• Description of the task
Once you find the line that contains "## Design 9: Y31F", write out that line and every line after it to the end of the records, exactly and with nothing else.

• Information given
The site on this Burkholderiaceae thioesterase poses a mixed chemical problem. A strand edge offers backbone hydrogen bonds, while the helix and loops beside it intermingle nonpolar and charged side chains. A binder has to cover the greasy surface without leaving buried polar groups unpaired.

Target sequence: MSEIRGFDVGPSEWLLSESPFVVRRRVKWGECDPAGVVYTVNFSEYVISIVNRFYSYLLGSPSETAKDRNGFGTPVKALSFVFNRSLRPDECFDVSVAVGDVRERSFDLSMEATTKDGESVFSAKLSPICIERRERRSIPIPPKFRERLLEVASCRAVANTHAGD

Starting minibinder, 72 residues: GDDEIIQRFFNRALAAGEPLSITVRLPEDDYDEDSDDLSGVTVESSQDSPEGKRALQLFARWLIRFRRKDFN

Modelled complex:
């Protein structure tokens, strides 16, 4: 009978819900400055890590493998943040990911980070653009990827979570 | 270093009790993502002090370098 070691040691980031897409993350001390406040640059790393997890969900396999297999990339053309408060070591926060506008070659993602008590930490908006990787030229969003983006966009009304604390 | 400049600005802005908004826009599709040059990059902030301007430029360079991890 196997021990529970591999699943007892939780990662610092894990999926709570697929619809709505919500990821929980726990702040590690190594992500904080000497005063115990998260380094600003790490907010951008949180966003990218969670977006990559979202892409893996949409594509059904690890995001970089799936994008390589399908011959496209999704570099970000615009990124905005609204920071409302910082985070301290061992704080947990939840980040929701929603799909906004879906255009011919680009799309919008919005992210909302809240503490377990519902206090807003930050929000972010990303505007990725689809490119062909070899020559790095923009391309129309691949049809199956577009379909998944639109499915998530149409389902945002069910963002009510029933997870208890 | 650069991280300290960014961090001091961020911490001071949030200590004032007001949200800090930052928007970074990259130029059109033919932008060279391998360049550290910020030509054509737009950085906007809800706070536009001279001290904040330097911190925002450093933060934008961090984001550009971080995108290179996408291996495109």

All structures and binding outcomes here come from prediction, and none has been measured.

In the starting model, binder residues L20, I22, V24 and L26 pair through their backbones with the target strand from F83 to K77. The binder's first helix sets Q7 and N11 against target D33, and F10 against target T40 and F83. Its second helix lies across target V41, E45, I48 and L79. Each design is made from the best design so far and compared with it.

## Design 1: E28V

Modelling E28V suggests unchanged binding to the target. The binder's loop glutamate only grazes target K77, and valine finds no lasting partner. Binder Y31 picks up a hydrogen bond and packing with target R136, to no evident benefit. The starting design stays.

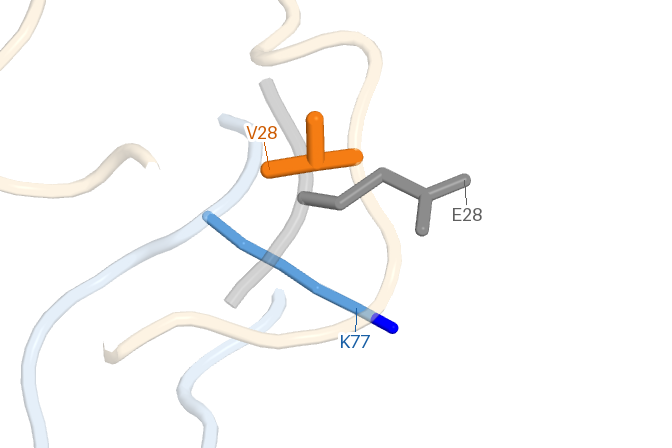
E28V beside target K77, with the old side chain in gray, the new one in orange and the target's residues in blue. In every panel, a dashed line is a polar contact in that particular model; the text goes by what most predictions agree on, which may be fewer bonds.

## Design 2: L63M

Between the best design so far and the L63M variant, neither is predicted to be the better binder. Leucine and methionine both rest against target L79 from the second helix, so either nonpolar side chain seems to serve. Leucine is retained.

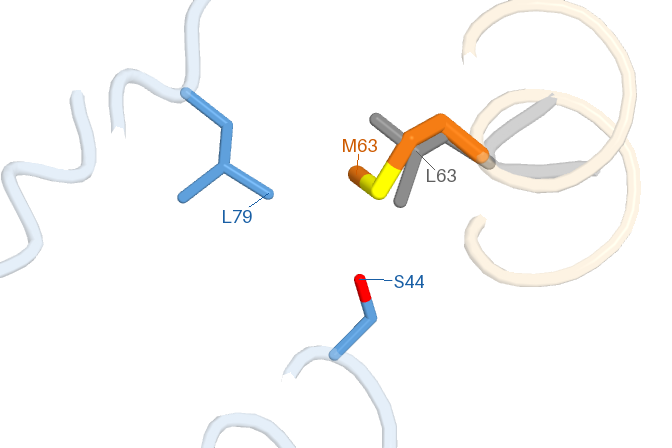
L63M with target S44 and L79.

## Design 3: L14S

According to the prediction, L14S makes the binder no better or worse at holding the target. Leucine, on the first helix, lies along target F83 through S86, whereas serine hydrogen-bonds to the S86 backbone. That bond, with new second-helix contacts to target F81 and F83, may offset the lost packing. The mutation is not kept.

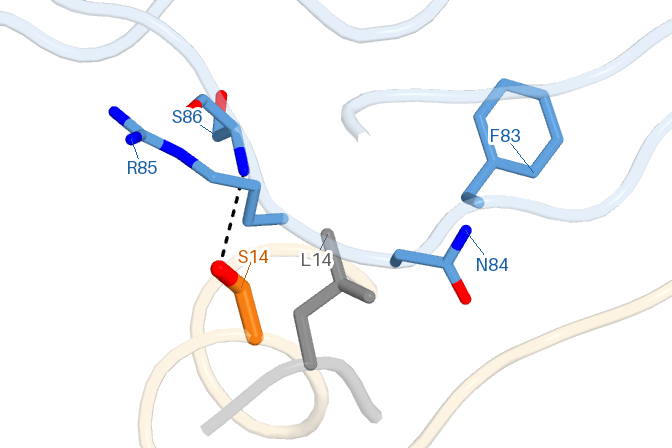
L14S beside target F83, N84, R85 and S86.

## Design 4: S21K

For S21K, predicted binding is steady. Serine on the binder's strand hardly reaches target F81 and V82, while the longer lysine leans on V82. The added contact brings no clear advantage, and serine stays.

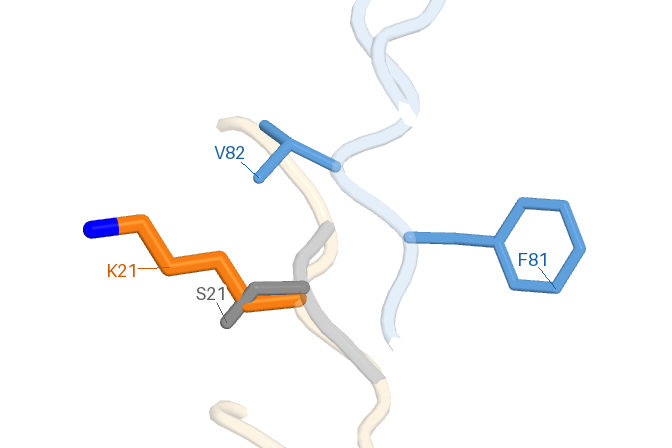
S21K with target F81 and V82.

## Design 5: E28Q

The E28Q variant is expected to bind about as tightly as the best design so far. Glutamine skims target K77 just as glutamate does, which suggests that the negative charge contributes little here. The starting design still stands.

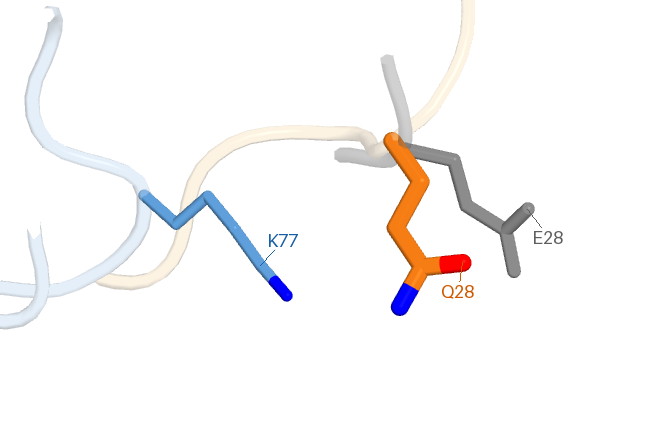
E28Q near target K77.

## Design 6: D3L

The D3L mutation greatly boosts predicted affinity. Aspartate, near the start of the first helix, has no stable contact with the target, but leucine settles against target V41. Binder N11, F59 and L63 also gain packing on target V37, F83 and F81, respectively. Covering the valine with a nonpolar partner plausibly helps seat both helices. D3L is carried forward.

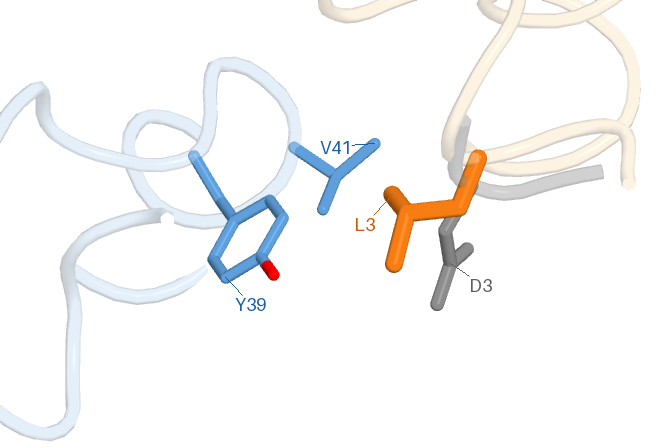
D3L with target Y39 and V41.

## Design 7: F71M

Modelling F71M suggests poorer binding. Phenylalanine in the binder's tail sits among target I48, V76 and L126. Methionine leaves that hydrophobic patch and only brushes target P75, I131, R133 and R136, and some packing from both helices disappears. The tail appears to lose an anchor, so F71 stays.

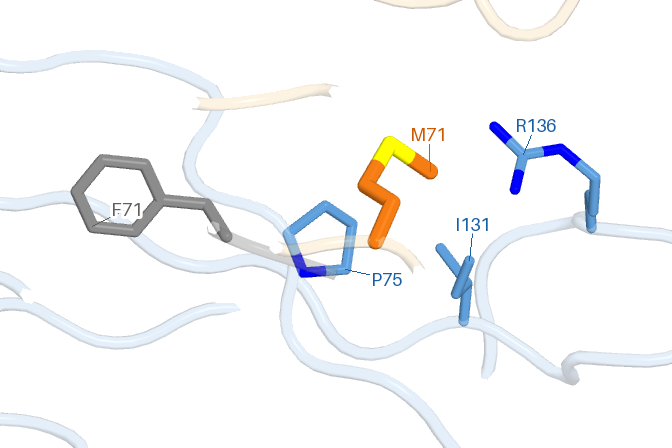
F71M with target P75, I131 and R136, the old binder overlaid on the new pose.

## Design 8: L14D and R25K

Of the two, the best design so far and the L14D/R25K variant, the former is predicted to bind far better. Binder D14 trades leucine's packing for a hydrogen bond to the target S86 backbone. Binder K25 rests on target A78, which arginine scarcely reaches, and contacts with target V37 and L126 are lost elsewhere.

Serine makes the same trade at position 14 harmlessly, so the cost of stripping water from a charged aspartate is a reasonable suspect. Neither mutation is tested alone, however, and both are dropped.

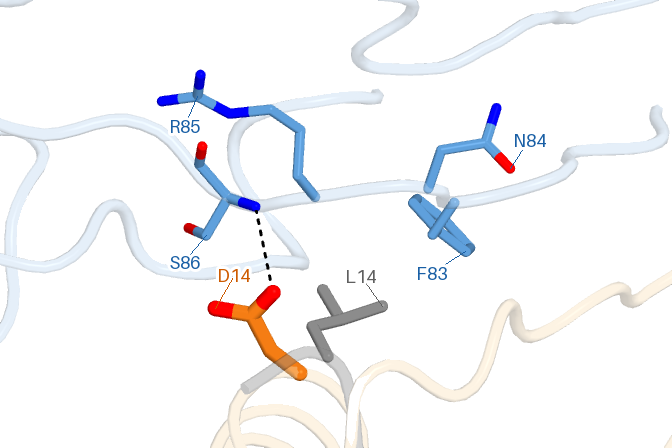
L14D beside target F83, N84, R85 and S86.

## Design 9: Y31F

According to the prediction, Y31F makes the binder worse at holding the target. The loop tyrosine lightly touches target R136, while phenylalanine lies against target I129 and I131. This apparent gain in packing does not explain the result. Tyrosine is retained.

• Response
## Design 9: Y31F

According to the prediction, Y31F makes the binder worse at holding the target. The loop tyrosine lightly touches target R136, while phenylalanine lies against target I129 and I131. This apparent gain in packing does not explain the result. Tyrosine is retained.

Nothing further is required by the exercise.